The world around me quiets as "Meek Car" rings in my ears. "Why?"

"Well, he is from here, and the movie was set here, so he's finishing up his year in Nashville."

"But why is he coming to my event?"

"It isn't your event." Zara shrugs. "It's the Grand Ole Opry New Year’s Eve event you're headlining this year."

"Well, keep him away from me."

"Hold on, hold on. Imagine the optics." Zara says as she stands and moves between me and the door. When I don't say anything because the only words I can think of are harsh, she continues. "You had your ups and downs last year, but with the new year upon us you two reconciled."

"I'm not getting into another relationship with him."

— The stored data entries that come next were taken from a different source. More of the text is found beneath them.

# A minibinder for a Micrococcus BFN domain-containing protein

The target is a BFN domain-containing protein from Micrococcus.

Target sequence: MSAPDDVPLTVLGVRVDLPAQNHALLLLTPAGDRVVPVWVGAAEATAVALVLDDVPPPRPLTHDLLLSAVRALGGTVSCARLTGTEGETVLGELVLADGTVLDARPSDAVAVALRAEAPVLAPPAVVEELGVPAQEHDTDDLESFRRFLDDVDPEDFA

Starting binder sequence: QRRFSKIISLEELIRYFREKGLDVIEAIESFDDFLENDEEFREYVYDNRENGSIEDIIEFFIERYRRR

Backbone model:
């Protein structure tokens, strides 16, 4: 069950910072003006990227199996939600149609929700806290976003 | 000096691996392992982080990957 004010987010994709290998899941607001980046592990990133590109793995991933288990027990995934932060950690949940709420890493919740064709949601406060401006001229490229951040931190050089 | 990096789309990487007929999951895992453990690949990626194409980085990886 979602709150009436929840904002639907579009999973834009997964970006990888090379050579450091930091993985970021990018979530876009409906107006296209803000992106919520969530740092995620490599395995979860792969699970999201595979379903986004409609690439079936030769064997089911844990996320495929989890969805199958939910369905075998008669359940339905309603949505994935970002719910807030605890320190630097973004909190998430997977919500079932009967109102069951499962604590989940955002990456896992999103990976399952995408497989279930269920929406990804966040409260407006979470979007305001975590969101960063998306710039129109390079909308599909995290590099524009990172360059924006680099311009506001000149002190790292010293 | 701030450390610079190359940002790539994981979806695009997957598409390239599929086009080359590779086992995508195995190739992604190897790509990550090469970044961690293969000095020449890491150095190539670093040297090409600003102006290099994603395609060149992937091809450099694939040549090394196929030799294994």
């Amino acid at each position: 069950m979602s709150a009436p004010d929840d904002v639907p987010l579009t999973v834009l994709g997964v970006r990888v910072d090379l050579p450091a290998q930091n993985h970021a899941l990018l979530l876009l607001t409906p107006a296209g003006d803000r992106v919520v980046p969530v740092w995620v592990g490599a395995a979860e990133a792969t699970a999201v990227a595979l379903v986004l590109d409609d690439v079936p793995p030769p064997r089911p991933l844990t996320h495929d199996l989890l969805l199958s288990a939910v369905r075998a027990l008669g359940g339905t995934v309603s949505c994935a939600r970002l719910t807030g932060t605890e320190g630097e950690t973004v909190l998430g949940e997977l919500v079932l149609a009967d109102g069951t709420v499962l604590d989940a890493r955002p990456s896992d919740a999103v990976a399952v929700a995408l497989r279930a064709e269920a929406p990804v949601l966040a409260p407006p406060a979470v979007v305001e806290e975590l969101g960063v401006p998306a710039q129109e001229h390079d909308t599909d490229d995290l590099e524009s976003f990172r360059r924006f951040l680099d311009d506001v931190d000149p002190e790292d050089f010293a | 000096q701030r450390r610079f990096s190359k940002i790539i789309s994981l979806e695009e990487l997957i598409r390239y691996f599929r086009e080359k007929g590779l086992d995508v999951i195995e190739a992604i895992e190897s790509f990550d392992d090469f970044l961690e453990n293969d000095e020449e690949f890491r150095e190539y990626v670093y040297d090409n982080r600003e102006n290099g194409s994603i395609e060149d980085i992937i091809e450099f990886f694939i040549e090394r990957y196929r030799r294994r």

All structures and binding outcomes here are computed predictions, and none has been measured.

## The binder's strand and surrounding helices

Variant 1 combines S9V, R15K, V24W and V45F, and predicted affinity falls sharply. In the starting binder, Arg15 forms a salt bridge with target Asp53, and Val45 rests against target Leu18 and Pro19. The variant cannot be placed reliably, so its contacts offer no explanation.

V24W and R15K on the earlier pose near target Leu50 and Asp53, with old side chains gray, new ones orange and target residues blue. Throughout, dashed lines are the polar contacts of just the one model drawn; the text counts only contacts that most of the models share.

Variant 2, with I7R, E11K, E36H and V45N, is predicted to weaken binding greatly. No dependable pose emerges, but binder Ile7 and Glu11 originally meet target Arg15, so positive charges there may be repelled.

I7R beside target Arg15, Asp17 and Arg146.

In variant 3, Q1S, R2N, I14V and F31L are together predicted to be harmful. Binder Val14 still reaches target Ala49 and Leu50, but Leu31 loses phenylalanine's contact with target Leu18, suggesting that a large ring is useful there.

"I'm not asking that. I'm asking for you to sing Midnight Kissin’ right before midnight and let the cameras make it seem like you two have something going."

"Zar," I start but she rushes to cut me off.

"I know I know. And I wouldn't do it but his team told me he wants to talk to you, he wants to make it right."

"I don't want to forgive him."

"Then don't, but maybe let the guy explain?"

"You're not being a girl’s girl right now." I point a finger at her. "You'd never tell a girlfriend to give her cheating ex a chance to explain himself."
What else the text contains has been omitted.